The swift return to work was its own kind of comfort. She was treating the attack as a mere logistical disruption.
"Yes, Elder. The correlation is negative. It's ruled out."
"Good. Then the list narrows. Continue." She turned to leave, then paused. "Do not work in the main archives after dusk. Use my private study. The… pests… are less bold there."
She left without waiting for a reply.
Lin Feng stood alone, his heart still pounding, but now with a different rhythm. She had protected him. Not out of affection, but out of possessiveness and pragmatic need. But she had protected him. And she had given him a safer space.
He looked at the system interface.
[Crisis Quest: 'The Viper's Tongue' - COMPLETE.]

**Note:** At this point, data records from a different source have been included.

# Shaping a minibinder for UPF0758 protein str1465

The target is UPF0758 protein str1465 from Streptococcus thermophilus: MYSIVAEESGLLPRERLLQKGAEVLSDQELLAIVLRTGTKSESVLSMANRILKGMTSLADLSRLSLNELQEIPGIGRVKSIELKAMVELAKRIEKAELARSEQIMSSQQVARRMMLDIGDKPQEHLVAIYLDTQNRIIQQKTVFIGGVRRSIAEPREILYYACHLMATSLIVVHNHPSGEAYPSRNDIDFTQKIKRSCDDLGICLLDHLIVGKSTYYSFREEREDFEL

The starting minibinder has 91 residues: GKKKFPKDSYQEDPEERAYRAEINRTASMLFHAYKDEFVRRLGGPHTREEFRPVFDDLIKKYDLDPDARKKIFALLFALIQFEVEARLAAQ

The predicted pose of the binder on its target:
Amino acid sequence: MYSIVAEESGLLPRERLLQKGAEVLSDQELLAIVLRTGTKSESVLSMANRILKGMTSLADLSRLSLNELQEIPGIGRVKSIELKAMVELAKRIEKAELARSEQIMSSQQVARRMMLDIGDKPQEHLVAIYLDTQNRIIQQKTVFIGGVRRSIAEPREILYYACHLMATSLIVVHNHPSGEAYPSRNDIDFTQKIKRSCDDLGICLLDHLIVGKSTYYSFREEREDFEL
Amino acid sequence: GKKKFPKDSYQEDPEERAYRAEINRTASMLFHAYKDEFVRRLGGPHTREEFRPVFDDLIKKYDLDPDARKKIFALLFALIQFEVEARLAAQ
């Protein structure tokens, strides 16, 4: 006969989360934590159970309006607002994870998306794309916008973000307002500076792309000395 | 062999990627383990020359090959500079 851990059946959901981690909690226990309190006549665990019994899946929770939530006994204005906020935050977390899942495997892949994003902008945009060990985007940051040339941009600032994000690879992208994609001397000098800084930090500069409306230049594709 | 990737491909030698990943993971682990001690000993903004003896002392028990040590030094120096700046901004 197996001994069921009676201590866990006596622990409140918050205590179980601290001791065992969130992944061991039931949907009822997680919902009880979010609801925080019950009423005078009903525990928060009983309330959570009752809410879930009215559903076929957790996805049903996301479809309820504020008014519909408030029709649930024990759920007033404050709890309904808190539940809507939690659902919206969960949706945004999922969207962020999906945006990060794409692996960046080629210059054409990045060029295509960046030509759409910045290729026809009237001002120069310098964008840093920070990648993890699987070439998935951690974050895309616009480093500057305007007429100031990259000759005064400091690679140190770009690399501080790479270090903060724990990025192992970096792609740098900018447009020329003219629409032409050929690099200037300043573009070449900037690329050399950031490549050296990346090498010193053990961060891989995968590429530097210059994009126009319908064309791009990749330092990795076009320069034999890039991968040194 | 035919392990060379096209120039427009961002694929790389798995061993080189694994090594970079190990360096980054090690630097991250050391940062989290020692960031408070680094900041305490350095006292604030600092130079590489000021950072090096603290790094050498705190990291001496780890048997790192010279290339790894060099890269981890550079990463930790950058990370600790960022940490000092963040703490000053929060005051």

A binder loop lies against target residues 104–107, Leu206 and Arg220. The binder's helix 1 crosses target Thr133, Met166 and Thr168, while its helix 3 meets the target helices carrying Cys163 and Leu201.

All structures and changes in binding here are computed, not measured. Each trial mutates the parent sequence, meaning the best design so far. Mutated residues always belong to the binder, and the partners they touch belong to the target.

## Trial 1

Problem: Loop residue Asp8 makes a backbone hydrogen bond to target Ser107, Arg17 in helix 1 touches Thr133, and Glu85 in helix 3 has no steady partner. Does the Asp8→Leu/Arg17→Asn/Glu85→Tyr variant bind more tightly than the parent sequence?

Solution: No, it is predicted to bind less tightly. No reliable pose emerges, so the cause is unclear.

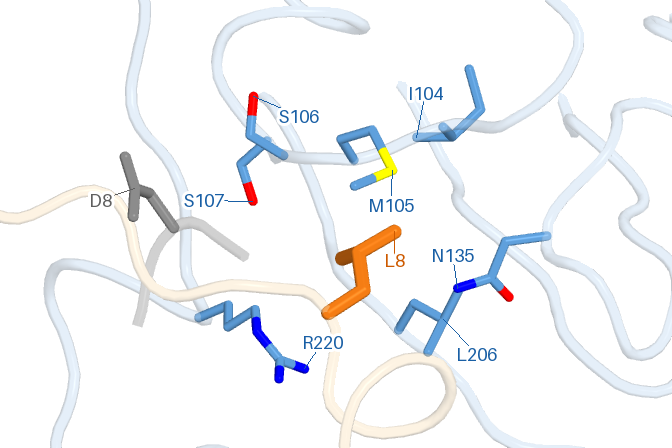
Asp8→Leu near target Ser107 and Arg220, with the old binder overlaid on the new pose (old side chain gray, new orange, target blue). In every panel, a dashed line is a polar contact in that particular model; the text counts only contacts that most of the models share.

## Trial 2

[Target: Zhu Yan - Interest Level: 33%.]
[New System Note: Host's association with a high-value target attracts envy and hostility. Reputation management is now an ongoing factor.]
The path to the summit was not just one of intellectual ascent. It was also a path through treacherous social cliffs. He had survived his first real slip, thanks to his mountain's shadow.
But shadows could also hide other vipers. Hao was humiliated, not neutralized. And rumors, once planted, were hard to fully eradicate.
Lin Feng gathered his notes, the brush with danger leaving his mind preternaturally clear. The work was more important than ever. His safety, and her reputation, now depended on producing a result so brilliant it would silence all whispers.
He had a Dawn to gentle, and vipers to outshine.